Assignment:
Within the material below, transcribe exactly the lines from the one holding "# Pairing a" through the one holding "Predicted starting complex, target", keeping both ends and skipping the rest.

:::

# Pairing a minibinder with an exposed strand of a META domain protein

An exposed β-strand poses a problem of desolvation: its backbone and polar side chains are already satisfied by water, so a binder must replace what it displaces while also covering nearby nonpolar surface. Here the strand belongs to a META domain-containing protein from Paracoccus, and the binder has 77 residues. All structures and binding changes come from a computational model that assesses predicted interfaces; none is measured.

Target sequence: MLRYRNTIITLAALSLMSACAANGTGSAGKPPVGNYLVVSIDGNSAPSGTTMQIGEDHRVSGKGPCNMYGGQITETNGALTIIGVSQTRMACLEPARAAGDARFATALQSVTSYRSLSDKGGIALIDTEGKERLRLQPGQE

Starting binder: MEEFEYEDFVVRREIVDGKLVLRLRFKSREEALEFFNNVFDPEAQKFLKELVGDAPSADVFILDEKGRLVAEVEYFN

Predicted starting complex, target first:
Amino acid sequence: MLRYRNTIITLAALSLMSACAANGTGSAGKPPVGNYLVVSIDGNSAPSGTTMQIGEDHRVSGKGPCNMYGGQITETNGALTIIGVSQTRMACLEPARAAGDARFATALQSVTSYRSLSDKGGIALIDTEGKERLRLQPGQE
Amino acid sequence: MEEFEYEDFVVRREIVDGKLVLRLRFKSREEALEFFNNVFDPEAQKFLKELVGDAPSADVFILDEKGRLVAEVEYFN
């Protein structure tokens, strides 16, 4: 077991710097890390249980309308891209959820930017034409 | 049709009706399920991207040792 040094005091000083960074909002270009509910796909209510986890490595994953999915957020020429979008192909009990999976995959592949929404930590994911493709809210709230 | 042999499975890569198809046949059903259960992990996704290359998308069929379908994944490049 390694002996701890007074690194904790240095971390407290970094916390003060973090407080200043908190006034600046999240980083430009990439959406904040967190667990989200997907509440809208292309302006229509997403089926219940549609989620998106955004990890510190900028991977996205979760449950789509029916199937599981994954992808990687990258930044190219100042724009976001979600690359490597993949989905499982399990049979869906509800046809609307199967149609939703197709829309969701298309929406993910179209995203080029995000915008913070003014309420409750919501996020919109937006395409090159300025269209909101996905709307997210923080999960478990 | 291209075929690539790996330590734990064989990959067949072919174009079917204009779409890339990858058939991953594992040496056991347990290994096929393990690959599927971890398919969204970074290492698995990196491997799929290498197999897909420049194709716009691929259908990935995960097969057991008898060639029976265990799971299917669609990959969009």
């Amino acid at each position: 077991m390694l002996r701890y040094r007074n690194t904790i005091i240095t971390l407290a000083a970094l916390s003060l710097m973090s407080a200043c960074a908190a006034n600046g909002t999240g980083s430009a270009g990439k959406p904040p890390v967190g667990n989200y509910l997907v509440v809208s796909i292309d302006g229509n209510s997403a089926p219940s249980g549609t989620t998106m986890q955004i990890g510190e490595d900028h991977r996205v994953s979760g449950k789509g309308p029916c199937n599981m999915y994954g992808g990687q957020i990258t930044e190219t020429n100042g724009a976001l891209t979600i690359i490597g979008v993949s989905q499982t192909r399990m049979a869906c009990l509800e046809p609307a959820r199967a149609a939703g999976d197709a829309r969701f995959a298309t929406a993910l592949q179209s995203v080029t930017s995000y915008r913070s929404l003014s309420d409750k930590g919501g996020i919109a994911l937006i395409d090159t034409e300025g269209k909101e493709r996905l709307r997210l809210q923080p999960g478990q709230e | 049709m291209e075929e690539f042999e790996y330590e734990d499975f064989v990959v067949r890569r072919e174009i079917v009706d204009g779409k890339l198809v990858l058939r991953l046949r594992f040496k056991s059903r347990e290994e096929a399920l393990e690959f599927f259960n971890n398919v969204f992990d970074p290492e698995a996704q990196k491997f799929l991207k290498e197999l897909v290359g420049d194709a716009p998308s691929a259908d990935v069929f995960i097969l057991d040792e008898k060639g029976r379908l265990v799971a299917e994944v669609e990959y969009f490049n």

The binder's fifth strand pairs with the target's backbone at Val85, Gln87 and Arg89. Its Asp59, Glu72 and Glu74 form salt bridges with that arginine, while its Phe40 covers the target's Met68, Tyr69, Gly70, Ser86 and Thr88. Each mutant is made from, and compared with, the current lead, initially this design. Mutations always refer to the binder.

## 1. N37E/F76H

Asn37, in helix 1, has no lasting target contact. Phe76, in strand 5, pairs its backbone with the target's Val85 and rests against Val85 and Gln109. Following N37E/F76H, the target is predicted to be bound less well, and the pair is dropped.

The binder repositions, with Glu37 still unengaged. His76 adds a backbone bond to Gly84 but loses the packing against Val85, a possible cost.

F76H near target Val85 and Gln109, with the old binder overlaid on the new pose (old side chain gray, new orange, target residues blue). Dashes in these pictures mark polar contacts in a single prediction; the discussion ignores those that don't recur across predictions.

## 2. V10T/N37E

:::

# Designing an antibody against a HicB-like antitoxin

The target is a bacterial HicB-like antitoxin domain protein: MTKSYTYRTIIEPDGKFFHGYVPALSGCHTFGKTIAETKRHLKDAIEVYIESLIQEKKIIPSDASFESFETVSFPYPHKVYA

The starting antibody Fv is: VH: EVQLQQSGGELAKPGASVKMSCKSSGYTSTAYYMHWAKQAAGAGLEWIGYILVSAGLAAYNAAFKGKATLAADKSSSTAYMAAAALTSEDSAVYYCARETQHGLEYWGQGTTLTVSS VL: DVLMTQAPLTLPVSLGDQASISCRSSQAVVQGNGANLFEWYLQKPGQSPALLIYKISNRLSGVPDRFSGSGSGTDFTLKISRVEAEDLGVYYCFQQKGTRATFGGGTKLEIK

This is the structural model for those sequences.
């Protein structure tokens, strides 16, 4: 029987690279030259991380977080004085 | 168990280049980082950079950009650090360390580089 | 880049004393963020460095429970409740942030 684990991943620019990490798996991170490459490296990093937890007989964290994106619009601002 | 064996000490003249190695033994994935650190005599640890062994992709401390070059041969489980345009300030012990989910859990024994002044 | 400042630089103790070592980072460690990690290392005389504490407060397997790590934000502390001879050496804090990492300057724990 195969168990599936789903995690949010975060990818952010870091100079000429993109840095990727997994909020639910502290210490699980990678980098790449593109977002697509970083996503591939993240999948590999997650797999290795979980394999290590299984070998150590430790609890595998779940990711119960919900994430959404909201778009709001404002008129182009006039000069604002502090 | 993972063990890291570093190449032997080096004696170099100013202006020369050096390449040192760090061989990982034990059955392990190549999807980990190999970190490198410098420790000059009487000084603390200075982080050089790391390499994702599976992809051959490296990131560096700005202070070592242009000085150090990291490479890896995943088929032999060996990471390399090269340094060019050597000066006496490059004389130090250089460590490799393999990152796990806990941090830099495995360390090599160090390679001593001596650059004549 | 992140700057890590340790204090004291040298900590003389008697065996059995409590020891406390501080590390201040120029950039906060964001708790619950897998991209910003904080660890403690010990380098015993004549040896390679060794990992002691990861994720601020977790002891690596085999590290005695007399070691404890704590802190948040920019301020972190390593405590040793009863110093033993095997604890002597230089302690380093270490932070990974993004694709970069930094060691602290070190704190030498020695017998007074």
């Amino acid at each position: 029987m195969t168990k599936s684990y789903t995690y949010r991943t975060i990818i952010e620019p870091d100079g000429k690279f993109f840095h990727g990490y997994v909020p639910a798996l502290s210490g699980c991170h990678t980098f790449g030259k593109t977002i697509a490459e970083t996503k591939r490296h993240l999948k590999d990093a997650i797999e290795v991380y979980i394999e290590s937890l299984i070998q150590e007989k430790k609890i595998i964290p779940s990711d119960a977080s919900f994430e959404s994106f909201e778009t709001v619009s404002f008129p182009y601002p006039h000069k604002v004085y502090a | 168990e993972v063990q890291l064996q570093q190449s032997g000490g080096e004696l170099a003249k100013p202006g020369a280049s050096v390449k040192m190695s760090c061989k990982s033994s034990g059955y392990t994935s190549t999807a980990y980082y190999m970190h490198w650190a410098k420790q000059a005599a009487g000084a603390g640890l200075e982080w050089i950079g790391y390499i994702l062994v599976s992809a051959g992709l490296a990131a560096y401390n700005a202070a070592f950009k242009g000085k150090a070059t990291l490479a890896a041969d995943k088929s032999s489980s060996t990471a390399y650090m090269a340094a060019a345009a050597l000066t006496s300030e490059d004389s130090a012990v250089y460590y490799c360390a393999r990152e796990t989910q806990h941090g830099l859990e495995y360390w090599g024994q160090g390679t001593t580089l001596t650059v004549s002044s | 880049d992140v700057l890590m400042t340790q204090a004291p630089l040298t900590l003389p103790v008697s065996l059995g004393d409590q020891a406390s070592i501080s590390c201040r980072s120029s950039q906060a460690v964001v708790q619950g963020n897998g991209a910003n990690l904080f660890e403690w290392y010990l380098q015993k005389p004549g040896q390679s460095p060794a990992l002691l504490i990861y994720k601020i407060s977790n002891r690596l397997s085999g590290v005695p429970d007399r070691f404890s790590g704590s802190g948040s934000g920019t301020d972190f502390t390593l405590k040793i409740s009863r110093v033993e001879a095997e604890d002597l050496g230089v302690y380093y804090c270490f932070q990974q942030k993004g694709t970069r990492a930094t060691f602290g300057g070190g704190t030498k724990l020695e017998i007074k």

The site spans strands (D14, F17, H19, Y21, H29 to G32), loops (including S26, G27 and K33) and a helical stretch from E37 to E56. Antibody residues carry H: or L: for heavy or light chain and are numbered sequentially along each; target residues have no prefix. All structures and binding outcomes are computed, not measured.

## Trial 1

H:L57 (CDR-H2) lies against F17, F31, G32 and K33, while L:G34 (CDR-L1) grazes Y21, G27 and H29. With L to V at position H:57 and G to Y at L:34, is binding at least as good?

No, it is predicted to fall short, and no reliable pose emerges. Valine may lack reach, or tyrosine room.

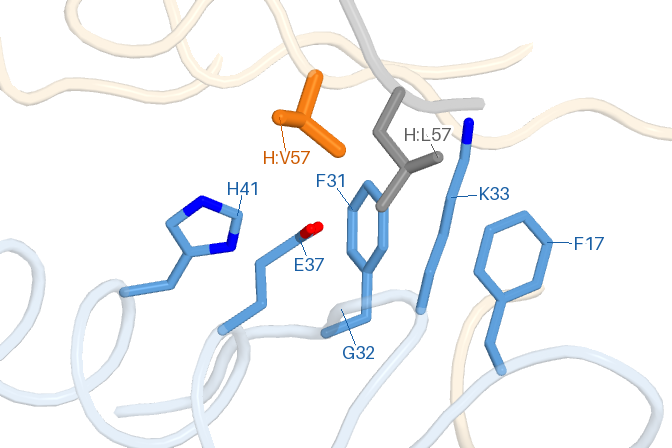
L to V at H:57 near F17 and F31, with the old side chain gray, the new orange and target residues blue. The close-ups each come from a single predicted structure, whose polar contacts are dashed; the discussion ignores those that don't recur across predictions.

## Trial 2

:::

Exercise response:
# Pairing a minibinder with an exposed strand of a META domain protein

An exposed β-strand poses a problem of desolvation: its backbone and polar side chains are already satisfied by water, so a binder must replace what it displaces while also covering nearby nonpolar surface. Here the strand belongs to a META domain-containing protein from Paracoccus, and the binder has 77 residues. All structures and binding changes come from a computational model that assesses predicted interfaces; none is measured.

Target sequence: MLRYRNTIITLAALSLMSACAANGTGSAGKPPVGNYLVVSIDGNSAPSGTTMQIGEDHRVSGKGPCNMYGGQITETNGALTIIGVSQTRMACLEPARAAGDARFATALQSVTSYRSLSDKGGIALIDTEGKERLRLQPGQE

Starting binder: MEEFEYEDFVVRREIVDGKLVLRLRFKSREEALEFFNNVFDPEAQKFLKELVGDAPSADVFILDEKGRLVAEVEYFN

Predicted starting complex, target first:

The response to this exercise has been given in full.